[Godolphin Complete by Edward Bulwer-Lytton]@TWC D-Link bookGodolphin Complete CHAPTER XVII 10/28
Stately, insolent, and coarse; asked everywhere; insulting all; hated and courted; such was the Duchess of Winstoun, and such, perhaps, have been other duchesses before her. Be it understood that, at that day, Fashion had not risen to the despotism it now enjoys: it took its colouring from Power, not controlled it.
I shall show, indeed, how much of its present condition that Fashion owes to the Heroine of these Memoirs.
The Duchess of Winstoun could not now be that great person she was then: there is a certain good taste in Fashion which repels the mere insolence of flank--which requires persons to be either agreeable, or brilliant, or at least original--which weighs stupid dukes in a righteous balance and finds vulgar duchesses wanting.
But in lack of this new authority this moral sebastocrator between the Sovereign and the dignity hitherto considered next to the Sovereign's--her Grace of Winstoun exercised with impunity the rights of insolence.

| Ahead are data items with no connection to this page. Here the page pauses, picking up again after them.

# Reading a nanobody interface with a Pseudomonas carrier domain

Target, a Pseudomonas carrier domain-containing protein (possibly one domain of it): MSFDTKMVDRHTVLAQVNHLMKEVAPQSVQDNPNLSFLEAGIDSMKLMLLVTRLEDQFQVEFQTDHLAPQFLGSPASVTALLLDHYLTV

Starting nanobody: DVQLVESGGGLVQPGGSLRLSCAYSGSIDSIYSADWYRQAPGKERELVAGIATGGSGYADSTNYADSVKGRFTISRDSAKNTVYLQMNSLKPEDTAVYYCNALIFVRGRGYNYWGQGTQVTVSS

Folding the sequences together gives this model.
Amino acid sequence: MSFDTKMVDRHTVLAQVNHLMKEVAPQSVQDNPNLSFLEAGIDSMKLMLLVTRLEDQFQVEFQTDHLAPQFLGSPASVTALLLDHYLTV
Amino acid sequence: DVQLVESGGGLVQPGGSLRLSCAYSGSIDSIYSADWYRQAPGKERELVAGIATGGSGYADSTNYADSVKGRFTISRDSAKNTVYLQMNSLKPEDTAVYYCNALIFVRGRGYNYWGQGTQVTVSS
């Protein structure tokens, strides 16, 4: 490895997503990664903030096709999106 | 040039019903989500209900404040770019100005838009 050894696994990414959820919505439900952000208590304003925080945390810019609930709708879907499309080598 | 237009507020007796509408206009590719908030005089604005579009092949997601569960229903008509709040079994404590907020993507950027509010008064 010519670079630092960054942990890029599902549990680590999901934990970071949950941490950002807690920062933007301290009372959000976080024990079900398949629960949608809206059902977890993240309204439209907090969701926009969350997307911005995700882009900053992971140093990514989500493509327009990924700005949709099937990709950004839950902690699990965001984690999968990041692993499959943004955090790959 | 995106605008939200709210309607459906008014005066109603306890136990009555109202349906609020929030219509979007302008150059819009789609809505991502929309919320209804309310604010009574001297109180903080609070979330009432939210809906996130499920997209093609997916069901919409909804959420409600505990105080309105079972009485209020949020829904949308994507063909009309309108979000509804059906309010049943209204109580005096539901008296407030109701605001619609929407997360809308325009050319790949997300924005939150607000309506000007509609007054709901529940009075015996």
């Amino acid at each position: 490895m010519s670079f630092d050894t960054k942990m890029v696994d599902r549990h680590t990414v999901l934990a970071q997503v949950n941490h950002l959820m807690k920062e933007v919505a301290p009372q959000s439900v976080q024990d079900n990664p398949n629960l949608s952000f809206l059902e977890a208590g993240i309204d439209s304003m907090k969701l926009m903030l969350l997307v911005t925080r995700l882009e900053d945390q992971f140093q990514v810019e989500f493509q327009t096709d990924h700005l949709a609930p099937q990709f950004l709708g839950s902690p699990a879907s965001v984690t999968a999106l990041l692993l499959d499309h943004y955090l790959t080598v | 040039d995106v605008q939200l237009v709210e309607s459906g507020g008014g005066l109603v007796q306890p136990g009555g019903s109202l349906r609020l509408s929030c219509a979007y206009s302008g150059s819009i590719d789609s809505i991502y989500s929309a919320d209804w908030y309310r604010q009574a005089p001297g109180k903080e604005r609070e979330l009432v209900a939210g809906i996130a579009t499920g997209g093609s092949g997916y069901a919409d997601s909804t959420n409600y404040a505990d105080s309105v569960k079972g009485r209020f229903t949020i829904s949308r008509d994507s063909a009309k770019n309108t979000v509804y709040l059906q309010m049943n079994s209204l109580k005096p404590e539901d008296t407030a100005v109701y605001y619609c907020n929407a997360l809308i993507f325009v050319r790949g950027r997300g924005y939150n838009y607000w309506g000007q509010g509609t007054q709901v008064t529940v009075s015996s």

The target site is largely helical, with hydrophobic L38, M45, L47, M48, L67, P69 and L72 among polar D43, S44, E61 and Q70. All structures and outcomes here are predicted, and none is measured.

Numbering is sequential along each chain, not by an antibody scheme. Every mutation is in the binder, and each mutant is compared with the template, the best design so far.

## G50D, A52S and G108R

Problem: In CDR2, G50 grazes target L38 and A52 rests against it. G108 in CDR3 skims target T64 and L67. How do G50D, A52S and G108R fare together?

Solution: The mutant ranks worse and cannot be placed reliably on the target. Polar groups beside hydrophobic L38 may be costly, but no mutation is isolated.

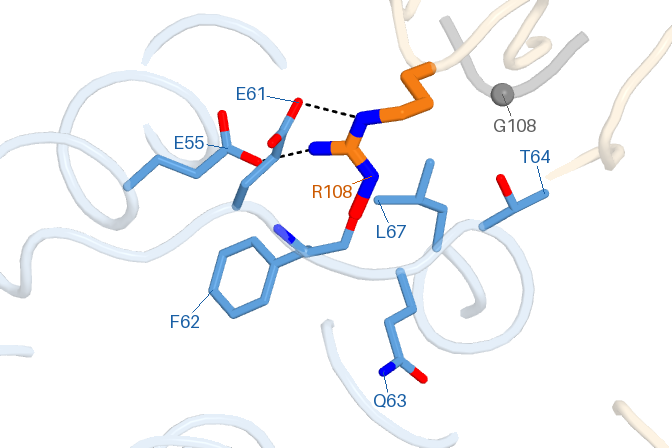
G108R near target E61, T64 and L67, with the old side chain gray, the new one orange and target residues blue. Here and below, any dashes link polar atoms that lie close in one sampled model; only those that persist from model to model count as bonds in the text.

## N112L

She had taken an especial dislike to Constance:--partly because the few good judges of beauty, who care neither for rank nor report, had very unreservedly placed Miss Vernon beyond the reach of all competition with her daughter; and principally, because the high spirit and keen irony of Constance had given more than once to the duchess's effrontery so cutting and so public a check, that she had felt with astonishment and rage there was one woman in that world--that woman too unmarried--who could retort the rudeness of the Duchess of Winstoun.